Person: Pick up a big red block.
Computer: Actually, it's...
Person: (unplugs computer)


... about ethics in human-computer interaction?
posted by speicus at 3:54 AM on October 12, 2015


The first indication that AI as a discipline is more than just buzzwords meant to pick up on grant money will be when the social medias can parse my posts well enough to give me relevant advertising, and when my first reaction to NPC/AI squad mates in an FPS isn't "let me shoot these people so they're not getting in the way of completing the mission".

I think there's been some progress, we're doing things with machine learning for image recognition that weren't happening twenty years ago, and there's a strong argument for the "AI is problems we haven't yet solved" definitions problem.

But I think too that we've found that if computers try to get too smart, then we have the same sorts of "that's not what I asked for!" interaction problems that we have with humans, and crossing that uncanny valley's gonna be a tough slog.
posted by straw at 7:58 AM on October 12, 2015



Person: Pick up a big red block
Computer: There are 14 stores that sell bread near you. Do you want me to show them to you?

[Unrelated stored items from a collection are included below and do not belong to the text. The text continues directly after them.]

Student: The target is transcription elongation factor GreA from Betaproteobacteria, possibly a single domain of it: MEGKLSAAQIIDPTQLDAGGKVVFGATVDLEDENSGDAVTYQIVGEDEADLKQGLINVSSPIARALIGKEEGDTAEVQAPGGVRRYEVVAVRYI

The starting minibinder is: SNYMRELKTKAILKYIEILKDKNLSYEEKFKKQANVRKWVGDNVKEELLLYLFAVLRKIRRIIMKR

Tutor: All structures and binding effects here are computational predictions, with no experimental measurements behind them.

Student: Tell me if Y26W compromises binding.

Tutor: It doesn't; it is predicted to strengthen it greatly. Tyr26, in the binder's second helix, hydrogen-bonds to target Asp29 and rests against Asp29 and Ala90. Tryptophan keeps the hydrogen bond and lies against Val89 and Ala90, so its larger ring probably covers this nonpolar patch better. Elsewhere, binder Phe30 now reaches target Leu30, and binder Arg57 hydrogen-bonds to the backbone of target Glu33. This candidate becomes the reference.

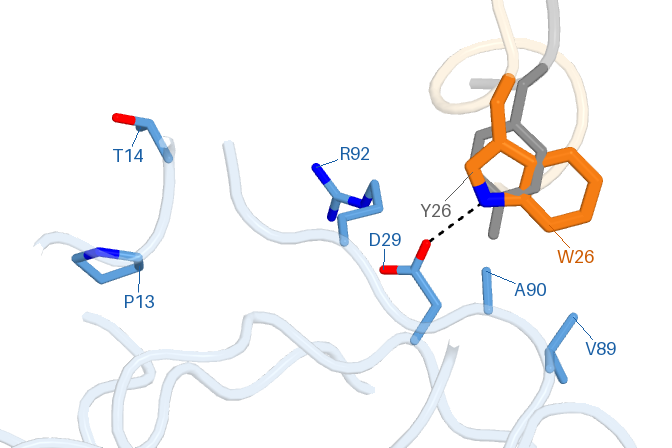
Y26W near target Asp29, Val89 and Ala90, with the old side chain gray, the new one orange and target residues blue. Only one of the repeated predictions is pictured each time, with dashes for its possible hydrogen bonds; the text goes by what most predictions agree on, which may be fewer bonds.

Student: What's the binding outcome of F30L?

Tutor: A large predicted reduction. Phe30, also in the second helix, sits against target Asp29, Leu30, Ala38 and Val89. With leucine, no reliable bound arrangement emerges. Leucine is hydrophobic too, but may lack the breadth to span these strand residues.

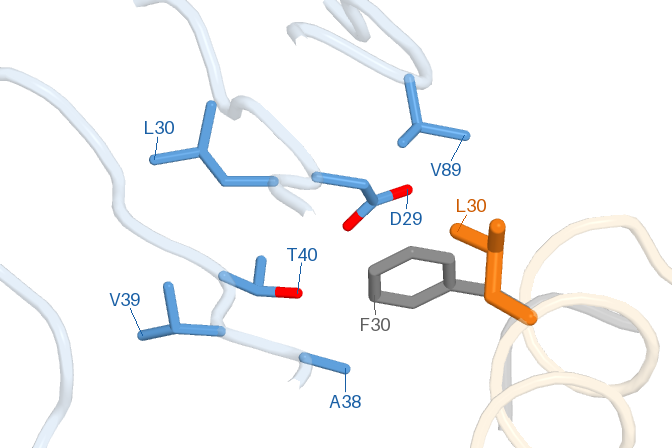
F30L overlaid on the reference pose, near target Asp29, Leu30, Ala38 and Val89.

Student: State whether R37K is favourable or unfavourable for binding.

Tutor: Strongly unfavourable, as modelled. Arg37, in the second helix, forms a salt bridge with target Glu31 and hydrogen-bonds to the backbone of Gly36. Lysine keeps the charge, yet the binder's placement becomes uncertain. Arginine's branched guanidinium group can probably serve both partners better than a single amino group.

posted by Insert Clever Name Here at 8:22 AM on October 12, 2015 [1 favorite]


If you're not aware at what OP is getting at, Larry Page was the inventor of the "Pageview" webpage ranking system. It's a little-known fact.
posted by Sunburnt at 10:44 AM on October 12, 2015


Hard AI is like high energy physics, except everything is quantum, the models don't work with each other at all, no one agrees on the thought experiments, and we are still not sure the smallest theories are actually provable.

Makes me think we live in an age analagous to the state of things before Galileo turned his telescope to the sky. We could work at it for centuries before a single technological advance blows apart every notion we've held about our own consciousness.